作为本发明再进一步的方案:所述步骤③中,所述反应体系由以下组分构成:反应体系终浓度为0.3mmol/L的各dNTP,反应体系终浓度为5mmol/L的镁离子,反应体系终浓度为4U/μl的TliRNaseHII,反应体系终浓度为1.25U/25μl的ExTaqHS,反应体系终浓度为0.4μmol/L的各引物,反应体系终浓度为0.2μmol/L的各探针,各目标基因质粒标准品拷贝数为10~108copy/每反应体系,Buffer适量,双蒸水适量;整个反应体系的总体积为25μl。

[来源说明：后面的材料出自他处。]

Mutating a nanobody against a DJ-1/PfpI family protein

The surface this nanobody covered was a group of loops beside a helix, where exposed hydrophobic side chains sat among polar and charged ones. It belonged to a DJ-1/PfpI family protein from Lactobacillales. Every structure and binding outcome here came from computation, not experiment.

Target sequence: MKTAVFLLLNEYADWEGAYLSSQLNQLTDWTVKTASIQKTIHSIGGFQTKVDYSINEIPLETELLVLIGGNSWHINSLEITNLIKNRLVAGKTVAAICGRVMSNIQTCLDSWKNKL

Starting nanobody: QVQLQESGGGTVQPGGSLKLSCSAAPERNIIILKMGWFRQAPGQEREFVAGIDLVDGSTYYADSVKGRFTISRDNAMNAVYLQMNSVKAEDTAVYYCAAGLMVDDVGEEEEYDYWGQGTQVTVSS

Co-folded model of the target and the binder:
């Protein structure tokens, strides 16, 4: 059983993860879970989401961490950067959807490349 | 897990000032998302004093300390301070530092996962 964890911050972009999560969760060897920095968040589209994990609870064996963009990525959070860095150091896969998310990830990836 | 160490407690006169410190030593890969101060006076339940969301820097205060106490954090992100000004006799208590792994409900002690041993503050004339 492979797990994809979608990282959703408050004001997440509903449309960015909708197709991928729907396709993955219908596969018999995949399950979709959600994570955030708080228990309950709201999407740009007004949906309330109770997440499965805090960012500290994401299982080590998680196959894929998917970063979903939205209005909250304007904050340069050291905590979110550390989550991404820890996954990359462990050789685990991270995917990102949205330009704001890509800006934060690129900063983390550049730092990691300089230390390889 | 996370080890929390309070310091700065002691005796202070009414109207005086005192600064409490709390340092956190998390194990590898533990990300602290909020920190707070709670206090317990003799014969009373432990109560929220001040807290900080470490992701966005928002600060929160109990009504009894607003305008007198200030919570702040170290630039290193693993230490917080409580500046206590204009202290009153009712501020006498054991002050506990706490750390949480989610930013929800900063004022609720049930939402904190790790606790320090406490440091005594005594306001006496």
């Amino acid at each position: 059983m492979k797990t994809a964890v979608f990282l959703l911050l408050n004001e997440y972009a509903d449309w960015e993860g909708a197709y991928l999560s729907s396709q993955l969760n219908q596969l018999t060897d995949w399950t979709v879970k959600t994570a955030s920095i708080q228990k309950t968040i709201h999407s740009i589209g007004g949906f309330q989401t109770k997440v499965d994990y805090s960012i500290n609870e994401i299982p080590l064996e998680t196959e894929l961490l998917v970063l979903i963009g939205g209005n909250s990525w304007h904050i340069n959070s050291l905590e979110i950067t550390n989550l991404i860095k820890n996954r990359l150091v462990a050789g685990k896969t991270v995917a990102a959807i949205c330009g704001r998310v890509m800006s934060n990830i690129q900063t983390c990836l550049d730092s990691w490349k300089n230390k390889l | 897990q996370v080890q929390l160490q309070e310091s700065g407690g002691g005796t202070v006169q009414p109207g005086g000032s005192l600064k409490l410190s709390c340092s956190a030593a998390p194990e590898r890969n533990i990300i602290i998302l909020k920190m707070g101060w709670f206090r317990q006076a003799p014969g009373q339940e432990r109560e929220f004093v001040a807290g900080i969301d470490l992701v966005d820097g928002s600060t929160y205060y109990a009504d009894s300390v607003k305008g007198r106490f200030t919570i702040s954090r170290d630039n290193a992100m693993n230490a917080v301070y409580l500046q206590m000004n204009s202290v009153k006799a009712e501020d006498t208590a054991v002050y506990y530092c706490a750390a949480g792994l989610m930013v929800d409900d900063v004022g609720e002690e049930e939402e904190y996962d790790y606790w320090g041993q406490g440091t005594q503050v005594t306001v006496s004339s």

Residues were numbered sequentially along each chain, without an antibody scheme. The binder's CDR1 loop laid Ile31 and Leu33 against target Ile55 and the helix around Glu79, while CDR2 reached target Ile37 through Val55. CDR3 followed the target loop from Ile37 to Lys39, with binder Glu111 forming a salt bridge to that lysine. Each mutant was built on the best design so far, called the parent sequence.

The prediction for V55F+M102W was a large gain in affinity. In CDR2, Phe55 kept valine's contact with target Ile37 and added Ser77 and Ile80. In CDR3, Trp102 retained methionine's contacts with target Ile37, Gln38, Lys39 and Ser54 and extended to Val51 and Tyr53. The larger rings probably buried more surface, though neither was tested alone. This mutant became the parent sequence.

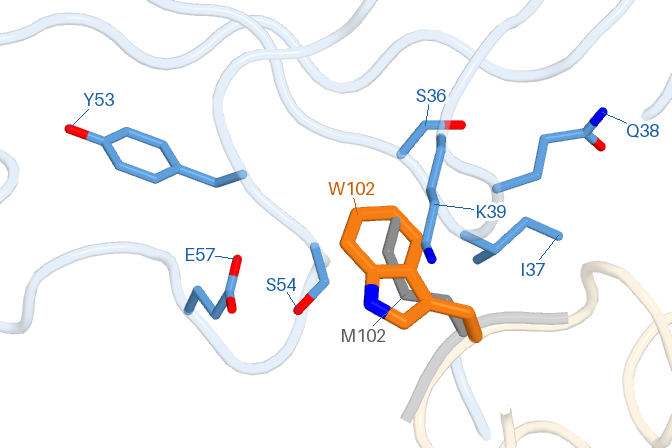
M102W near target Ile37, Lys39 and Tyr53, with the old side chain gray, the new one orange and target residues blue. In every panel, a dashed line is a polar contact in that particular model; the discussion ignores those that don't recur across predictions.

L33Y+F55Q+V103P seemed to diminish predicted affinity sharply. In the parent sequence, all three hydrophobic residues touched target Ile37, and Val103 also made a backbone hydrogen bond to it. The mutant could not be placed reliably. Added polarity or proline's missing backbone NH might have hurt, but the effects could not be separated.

与现有技术相比,本发明的有益效果是:本发明方法能克服传统检测方法存在的检测周期长、步骤繁琐、费时费力等缺点,使检测时间大大缩短,操作步骤和劳动强度也大为缩减,达到省时省力、快速灵敏的要求。
具体实施方式
下面对本发明实施例中的技术方案进行清楚、完整地描述。
本发明实施例中,一种小肠结肠炎耶尔森菌的快速检测方法,包括如下步骤:①选取引物对和探针:从由SEQIDNo:1-SEQIDNo:36组成的引物、探针序列中选取引物对和探针,用荧光染料在各探针序列的5′端标记报告荧光基团,用非荧光染料在各探针序列的3′端标记淬灭荧光基团;所述荧光染料包括FAM、JOE、TRAMA、TET、ROX、HEX;所述非荧光染料包括ECLIPSE、BHQ;将所述各引物对分别制成引物对工作液,并将所述各探针分别制成探针工作液;②制备目标基因的质粒标准品:从灭活的小肠结肠炎耶尔森菌中提取基因组DNA;按常规方法,从由SEQIDNo:1-SEQIDNo:36组成的引物、探针序列中分别选取一组capa引物对、一组pa引物对、一组pla引物对、一组f1引物对、一组mip引物对、及一组pile引物对进行PCR扩增,获得对应的各目标基因扩增产物;将各扩增产物分别回收、纯化,并分别连接到PGEM-Teasy质粒,转化,提取质粒DNA,从而获得所述各目标基因的质粒标准品;测定所述各目标基因的质粒标准品的浓度后,根据需要稀释分装,置-20℃备用;③建立反应体系:A.dNTPs浓度的优化;B.镁离子浓度的优化;C.耐热性RNaseH酶——TliRNaseHII用量的优化;D.TaqDNA聚合酶——ExTaqHS用量的优化;E.引物浓度的优化;F.探针浓度的优化;G.目标基因的质粒标准品线性范围的确定;④选择荧光检测通道:根据标记在步骤①所选各探针上的报告荧光基团选择荧光检测通道。所述步骤①中,选取的引物对和探针由六组引物对和六个探针构成:一组capa引物对和一个capa探针、一组pa引物对和一个pa探针、一组pla引物对和一个pla探针、一组f1引物对和一个f1探针、一组mip引物对和一个mip探针、及一组pile引物对和一个pile探针。所述步骤③中,所述反应体系由以下组分构成:反应体系终浓度为0.3mmol/L的各dNTP,反应体系终浓度为5mmol/L的镁离子,反应体系终浓度为4U/μl的TliRNaseHII,反应体系终浓度为1.25U/25μl的ExTaqHS,反应体系终浓度为0.4μmol/L的各引物,反应体系终浓度为0.2μmol/L的各探针,各目标基因质粒标准品拷贝数为10~108copy/每反应体系,Buffer适量,双蒸水适量;整个反应体系的总体积为25μl。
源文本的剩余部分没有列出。